Richard was only 19 years old when he made his life altering decision, and he set about inventing a light and sound-emitting device that stimulates specific patterns in the brain to help users enter a ‘flow state.’ In this state, the electrical impulses in each half (hemisphere) of the brain work in balance, which promotes highly effective pain relief and restores restful sleep.
Sana Relief, as the wearable product is marketed today, measures heart-rate variability to gauge the user’s nervous system state and tailor audio and visual triggers in a sequenced pattern. “One in three adults in the U.S. doesn’t get enough sleep, and 100 million Americans are in pain.

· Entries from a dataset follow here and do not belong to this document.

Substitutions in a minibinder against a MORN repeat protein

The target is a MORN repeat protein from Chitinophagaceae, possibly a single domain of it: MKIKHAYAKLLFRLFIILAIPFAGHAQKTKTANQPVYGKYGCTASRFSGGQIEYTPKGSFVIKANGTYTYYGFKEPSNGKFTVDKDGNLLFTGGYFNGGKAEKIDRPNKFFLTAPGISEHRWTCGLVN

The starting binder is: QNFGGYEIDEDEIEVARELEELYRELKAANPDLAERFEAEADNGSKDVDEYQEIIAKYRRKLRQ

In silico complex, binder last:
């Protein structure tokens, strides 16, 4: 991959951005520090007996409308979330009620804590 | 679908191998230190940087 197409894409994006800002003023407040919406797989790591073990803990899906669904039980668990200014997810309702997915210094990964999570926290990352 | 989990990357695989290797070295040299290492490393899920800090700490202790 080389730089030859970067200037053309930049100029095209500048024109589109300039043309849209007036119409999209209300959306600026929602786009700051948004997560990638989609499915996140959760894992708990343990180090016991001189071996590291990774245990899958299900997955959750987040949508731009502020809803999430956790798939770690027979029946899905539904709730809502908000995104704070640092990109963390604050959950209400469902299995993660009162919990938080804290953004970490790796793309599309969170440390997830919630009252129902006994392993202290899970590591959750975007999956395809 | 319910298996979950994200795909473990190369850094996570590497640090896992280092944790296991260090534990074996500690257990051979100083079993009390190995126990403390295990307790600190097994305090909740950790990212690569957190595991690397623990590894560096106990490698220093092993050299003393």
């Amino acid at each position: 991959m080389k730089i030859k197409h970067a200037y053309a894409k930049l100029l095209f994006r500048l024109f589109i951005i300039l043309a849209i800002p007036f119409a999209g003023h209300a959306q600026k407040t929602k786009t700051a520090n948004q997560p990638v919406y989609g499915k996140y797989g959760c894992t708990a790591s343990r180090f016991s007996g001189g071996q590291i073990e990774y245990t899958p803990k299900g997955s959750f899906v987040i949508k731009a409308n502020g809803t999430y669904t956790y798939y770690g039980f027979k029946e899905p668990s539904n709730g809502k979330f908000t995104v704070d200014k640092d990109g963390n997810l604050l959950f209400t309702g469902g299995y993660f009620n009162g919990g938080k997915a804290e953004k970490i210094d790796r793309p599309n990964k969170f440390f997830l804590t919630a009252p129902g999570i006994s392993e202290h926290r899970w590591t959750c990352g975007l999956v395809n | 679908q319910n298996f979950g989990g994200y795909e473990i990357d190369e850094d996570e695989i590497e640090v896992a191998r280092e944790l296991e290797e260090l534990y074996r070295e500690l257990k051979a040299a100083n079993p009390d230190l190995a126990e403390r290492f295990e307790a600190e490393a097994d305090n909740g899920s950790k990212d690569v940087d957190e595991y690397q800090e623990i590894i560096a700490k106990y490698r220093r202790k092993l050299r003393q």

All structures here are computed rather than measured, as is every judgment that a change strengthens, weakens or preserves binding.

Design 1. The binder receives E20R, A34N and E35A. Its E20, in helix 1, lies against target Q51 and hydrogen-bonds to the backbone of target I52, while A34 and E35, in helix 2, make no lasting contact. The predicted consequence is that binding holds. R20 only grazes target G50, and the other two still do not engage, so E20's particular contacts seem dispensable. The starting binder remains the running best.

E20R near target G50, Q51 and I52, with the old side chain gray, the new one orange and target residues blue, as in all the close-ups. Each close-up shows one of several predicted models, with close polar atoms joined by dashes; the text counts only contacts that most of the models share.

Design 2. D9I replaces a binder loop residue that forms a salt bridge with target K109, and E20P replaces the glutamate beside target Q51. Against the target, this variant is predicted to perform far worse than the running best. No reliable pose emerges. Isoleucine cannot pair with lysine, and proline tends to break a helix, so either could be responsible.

Drug free alternative to opioids for giving people choice and control in managing their pain
Sufferers turn to different medications, which have many adverse events from mood and memory impairment to severe addiction. A number of tech companies have begun trying to reduce insomnia and treat pain in recent years, but none of them really work,” says Richard. “We strive to provide each and every individual with complete relief, ensuring they live their life to the fullest and achieve freedom from pain and insomnia. We provide a therapy that has the potential to reduce opioid consumption by up to 30 percent and restore healthy, restful sleep,” he adds. Developed on the basis of 24 years of experience and more than 1300 individual trials of EEG-based research, Sana Relief is now in full scale clinical development at multiple clinical centers including Mount Sinai Hospital. Sana Relief has applications for insomnia, chronic pain, sports recovery and cognitive enhancement. SANA has been used successfully by the Virgin Challenger team, US Marines, and British SAS for cognitive performance enhancement.
SANA is about to commence FDA dialogue and review, and promises to be the world’s first truly smart device for pain relief and sleep. “Full scale clinical trials for the product are scheduled for late 2018. Our target is to get devices ready for public sale by 2019/20. More than 72,000 people died from opioids in the US in the last year alone, clearly giving people the choice of non-drug alternatives that would be of huge benefit. We are aiming to do this,” says Richard.